Les éditions Alexandrines consacrent une collection au Paris des écrivains. Après Cocteau, Dumas, Duras, Prévert et Modiano, c’est désormais le Paris de Jean-Paul Sartre et Simone de Beauvoir qui est conté par Pascale Fautrier. Itinéraire.
1. La Sorbonne
La première rencontre entre Sartre et Beauvoir a lieu dans un amphithéâtre de la Sorbonne, en 1929, lors d’un cours du philosophe Léon Brunschvicg. Beauvoir y tient un discours, Sartre est dans l’auditoire.
Son condisciple René Maheu le pousse du coude : la drôle de voix rauque d’une jeune femme brune aux yeux bleus retentit dans l’amphithéâtre Richelieu. «Sympathique, jolie, mal habillée»: tranche le «petit homme». (…)

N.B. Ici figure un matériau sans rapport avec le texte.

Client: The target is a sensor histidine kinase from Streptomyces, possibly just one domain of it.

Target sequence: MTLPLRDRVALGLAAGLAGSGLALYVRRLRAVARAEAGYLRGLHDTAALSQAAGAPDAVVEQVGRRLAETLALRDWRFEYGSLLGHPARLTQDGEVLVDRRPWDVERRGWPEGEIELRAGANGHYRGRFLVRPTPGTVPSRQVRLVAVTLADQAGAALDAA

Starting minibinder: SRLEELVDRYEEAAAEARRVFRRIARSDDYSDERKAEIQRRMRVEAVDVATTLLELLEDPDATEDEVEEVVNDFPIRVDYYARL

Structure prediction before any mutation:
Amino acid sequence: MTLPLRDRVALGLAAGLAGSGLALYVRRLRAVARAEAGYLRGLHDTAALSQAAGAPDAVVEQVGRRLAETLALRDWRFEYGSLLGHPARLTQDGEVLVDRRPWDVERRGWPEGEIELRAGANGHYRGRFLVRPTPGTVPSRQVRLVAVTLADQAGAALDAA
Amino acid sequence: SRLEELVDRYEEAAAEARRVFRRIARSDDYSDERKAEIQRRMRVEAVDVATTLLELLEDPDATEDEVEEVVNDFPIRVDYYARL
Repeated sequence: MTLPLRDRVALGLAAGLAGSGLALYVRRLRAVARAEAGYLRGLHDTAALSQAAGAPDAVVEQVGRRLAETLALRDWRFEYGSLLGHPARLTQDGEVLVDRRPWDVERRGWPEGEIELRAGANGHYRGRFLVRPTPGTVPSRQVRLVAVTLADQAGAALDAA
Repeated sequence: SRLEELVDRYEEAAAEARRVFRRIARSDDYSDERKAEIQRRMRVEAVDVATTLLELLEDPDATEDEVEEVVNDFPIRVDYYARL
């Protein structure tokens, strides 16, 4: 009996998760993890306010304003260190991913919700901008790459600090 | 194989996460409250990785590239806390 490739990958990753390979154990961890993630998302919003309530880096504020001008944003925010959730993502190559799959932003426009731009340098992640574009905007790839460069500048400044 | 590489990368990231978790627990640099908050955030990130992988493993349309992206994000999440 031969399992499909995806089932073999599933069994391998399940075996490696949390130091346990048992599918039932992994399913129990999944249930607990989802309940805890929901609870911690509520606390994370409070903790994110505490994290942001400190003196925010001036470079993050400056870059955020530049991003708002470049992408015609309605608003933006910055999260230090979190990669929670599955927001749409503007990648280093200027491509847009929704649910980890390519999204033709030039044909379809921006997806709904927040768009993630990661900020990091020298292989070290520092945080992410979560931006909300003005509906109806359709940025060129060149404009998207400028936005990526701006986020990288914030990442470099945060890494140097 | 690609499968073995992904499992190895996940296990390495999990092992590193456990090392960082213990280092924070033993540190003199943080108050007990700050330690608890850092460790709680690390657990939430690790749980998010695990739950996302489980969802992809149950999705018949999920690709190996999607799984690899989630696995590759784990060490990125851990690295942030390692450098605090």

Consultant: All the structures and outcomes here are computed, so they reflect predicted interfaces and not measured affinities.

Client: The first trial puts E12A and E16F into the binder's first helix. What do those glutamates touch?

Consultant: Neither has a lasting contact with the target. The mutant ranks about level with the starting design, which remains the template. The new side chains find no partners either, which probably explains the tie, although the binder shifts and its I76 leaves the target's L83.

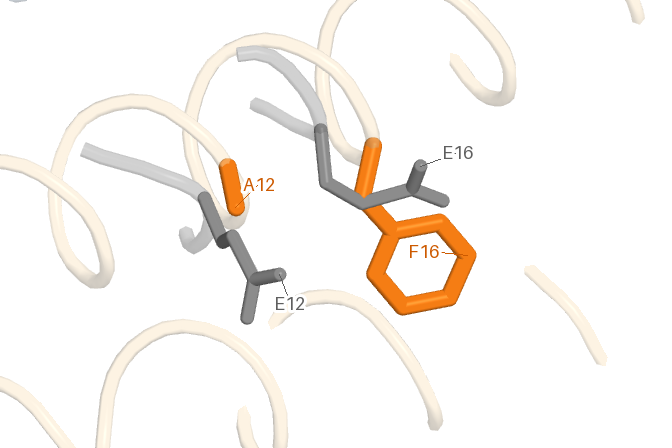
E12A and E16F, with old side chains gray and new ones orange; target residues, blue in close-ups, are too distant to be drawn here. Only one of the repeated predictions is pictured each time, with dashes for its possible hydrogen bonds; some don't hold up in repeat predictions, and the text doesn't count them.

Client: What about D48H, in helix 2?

«J’étais absolument décidé à faire sa connaissance, avouera Sartre plus tard. Je l’ai toujours trouvée belle, quoiqu’elle portât un hideux petit chapeau quand je l’ai rencontrée la première fois»
2. La Cité internationale
Quelques mois passent. Il l’invite à venir dans sa chambre d’étudiant à la Cité internationale, au sud de Paris, pour «plancher sur Leibniz», sujet de mémoire de la jeune femme.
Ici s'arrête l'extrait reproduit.